**Exercise brief:**
From the records below, copy each line that has the word "first" in it.

(Records contained in a dataset)
* * *

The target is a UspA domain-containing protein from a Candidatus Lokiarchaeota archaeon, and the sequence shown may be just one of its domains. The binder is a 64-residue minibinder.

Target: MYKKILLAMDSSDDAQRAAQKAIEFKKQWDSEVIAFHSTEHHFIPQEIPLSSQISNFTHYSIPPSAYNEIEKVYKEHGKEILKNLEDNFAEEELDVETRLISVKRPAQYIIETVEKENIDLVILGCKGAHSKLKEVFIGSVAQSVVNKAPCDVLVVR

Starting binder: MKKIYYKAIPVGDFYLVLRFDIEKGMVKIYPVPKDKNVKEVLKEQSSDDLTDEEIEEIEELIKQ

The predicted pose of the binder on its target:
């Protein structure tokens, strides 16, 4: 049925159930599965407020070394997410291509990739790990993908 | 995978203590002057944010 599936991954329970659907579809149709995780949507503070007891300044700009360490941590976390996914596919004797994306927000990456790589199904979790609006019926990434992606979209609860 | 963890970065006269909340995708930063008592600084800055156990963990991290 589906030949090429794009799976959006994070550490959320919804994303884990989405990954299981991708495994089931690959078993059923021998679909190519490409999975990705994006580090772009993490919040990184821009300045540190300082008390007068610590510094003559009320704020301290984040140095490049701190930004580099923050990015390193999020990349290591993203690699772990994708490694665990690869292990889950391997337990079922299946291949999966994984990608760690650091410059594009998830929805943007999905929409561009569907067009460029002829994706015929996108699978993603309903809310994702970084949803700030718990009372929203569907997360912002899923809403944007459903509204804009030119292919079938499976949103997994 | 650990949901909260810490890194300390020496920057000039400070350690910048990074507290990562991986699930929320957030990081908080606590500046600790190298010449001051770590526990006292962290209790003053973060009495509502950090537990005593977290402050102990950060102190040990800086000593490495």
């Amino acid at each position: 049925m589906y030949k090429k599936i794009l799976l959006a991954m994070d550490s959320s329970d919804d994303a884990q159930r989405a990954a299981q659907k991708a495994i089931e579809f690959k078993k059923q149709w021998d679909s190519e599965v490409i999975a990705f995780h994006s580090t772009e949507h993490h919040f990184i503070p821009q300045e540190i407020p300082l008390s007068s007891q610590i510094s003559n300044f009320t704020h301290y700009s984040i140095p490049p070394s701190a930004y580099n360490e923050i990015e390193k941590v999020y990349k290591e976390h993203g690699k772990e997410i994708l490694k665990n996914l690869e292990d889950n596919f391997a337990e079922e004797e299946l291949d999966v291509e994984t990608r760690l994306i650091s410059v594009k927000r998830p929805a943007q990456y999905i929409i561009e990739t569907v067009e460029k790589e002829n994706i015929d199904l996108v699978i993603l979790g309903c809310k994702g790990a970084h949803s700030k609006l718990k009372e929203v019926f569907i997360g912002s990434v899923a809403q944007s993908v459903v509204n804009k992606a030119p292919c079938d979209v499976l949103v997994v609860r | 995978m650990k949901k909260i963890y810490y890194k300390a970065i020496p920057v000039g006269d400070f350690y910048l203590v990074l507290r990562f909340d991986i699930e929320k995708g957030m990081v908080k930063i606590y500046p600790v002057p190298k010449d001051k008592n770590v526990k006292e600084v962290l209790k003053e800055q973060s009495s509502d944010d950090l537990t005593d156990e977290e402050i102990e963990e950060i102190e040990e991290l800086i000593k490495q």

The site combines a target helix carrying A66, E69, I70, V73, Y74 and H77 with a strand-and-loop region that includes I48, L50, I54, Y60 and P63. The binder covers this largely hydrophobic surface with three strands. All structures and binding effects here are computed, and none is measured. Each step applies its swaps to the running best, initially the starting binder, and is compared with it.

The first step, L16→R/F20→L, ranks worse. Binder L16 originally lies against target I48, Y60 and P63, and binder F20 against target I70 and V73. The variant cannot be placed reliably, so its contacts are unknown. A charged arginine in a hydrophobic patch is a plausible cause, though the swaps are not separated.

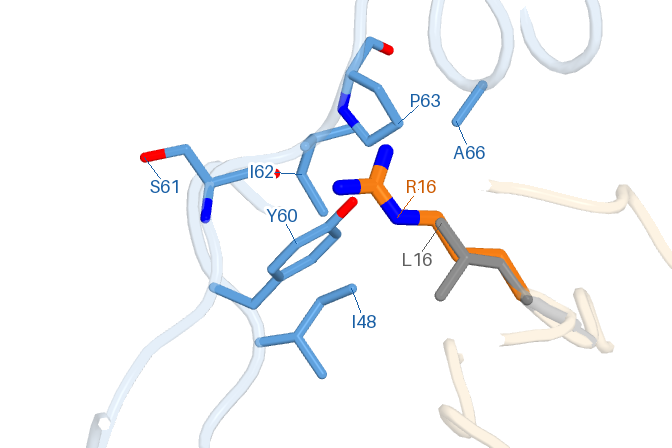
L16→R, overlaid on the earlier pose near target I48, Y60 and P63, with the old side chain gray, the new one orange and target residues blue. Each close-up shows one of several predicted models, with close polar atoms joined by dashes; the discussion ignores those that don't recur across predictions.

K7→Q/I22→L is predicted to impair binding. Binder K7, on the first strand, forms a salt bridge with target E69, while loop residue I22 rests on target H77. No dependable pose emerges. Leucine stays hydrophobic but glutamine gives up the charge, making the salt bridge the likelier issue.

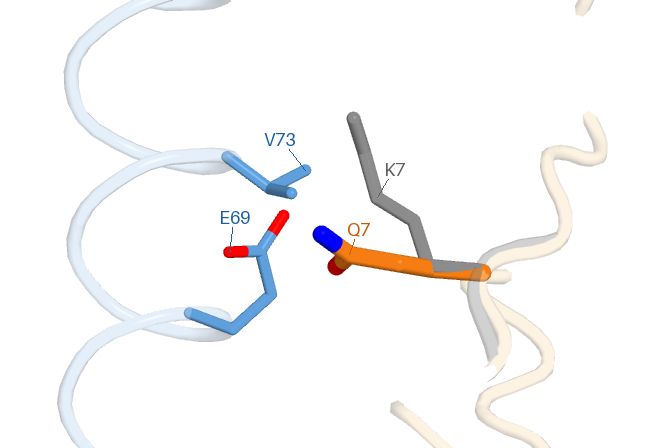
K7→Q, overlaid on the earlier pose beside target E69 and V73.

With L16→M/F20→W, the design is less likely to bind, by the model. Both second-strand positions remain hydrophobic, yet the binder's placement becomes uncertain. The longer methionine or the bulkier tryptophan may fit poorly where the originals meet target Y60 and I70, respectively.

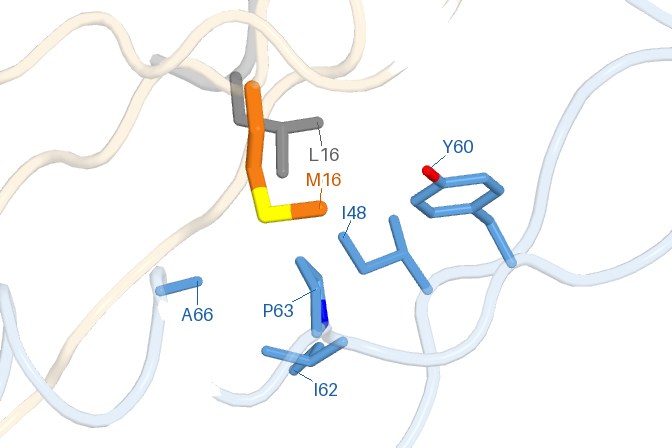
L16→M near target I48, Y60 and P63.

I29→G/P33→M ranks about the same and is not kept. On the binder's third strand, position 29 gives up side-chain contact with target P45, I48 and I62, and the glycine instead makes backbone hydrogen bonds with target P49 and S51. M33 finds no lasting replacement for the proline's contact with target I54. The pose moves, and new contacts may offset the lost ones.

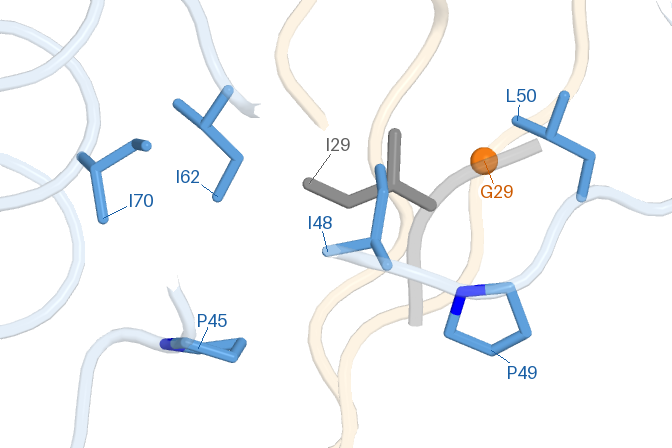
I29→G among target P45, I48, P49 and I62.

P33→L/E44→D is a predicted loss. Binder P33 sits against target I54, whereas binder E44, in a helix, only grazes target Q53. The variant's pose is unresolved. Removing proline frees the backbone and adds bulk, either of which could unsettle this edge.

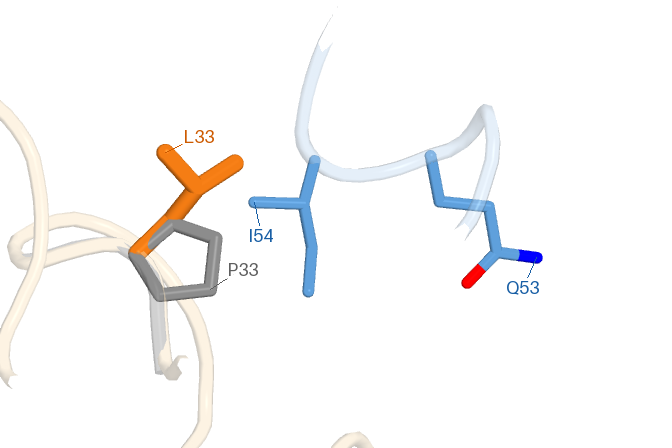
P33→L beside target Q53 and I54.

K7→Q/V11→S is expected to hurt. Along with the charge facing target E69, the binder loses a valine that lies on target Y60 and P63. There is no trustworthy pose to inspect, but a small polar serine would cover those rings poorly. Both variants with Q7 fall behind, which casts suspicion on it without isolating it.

* * *

**Expected output:**
The first step, L16→R/F20→L, ranks worse. Binder L16 originally lies against target I48, Y60 and P63, and binder F20 against target I70 and V73. The variant cannot be placed reliably, so its contacts are unknown. A charged arginine in a hydrophobic patch is a plausible cause, though the swaps are not separated.
K7→Q/I22→L is predicted to impair binding. Binder K7, on the first strand, forms a salt bridge with target E69, while loop residue I22 rests on target H77. No dependable pose emerges. Leucine stays hydrophobic but glutamine gives up the charge, making the salt bridge the likelier issue.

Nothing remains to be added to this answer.